Exercise objective: Your response should contain every line from the data below that holds the string "with".

----

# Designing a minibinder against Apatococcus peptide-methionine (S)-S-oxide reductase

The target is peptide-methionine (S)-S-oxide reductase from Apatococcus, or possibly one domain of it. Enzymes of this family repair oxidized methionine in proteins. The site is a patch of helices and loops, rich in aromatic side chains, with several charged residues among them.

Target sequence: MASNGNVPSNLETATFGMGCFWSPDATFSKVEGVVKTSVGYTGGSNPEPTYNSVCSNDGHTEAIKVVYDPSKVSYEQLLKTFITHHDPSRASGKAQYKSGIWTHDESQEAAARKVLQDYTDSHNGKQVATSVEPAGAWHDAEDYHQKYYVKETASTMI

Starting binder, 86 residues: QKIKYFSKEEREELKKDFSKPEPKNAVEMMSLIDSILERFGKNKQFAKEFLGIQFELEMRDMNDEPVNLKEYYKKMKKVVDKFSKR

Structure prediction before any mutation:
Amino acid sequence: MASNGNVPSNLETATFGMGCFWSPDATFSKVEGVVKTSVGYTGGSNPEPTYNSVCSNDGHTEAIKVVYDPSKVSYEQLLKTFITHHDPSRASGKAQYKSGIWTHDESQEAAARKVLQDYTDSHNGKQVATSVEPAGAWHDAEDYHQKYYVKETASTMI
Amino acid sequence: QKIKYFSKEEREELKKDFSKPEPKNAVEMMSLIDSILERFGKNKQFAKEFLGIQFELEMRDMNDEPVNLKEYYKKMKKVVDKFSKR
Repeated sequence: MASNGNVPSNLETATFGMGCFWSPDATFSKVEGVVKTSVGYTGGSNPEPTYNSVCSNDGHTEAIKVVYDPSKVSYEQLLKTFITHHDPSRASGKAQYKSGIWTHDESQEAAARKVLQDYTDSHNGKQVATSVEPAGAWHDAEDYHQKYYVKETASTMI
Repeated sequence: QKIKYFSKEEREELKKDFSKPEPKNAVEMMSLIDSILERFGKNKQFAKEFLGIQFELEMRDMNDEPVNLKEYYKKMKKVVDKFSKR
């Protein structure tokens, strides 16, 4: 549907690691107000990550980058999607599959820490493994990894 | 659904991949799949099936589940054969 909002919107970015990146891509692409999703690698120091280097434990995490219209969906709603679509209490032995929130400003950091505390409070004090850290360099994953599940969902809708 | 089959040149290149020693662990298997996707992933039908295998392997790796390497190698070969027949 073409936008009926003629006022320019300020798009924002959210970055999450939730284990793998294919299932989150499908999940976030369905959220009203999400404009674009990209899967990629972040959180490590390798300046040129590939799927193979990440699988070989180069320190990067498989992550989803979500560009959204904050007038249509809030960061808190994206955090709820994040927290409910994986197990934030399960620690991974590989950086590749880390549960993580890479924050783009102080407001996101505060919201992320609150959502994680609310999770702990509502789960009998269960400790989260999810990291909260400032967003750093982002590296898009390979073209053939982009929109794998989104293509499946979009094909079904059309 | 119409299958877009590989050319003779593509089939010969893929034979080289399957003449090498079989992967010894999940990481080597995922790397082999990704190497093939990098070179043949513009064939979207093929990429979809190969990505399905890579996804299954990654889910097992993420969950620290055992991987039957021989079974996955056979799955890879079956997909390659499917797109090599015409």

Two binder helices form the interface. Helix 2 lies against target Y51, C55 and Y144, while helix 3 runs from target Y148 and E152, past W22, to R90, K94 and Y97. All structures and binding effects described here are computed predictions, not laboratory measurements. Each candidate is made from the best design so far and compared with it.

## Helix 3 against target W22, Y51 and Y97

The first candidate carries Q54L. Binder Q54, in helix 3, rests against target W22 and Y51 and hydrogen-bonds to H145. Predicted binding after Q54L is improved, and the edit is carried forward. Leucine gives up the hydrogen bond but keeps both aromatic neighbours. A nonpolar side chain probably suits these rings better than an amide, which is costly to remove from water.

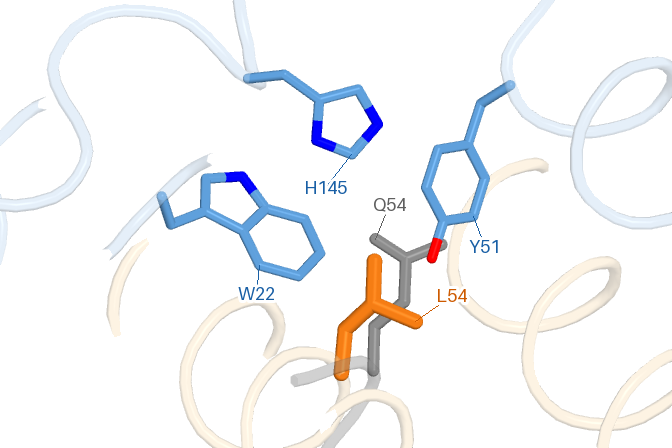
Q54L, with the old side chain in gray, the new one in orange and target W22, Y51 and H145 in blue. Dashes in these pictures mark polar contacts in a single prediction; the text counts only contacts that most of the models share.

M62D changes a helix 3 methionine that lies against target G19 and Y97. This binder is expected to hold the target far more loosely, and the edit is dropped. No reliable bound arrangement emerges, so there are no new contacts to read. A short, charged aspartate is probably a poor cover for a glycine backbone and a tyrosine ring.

----

Written answer:
The target is peptide-methionine (S)-S-oxide reductase from Apatococcus, or possibly one domain of it. Enzymes of this family repair oxidized methionine in proteins. The site is a patch of helices and loops, rich in aromatic side chains, with several charged residues among them.
Two binder helices form the interface. Helix 2 lies against target Y51, C55 and Y144, while helix 3 runs from target Y148 and E152, past W22, to R90, K94 and Y97. All structures and binding effects described here are computed predictions, not laboratory measurements. Each candidate is made from the best design so far and compared with it.
Q54L, with the old side chain in gray, the new one in orange and target W22, Y51 and H145 in blue. Dashes in these pictures mark polar contacts in a single prediction; the text counts only contacts that most of the models share.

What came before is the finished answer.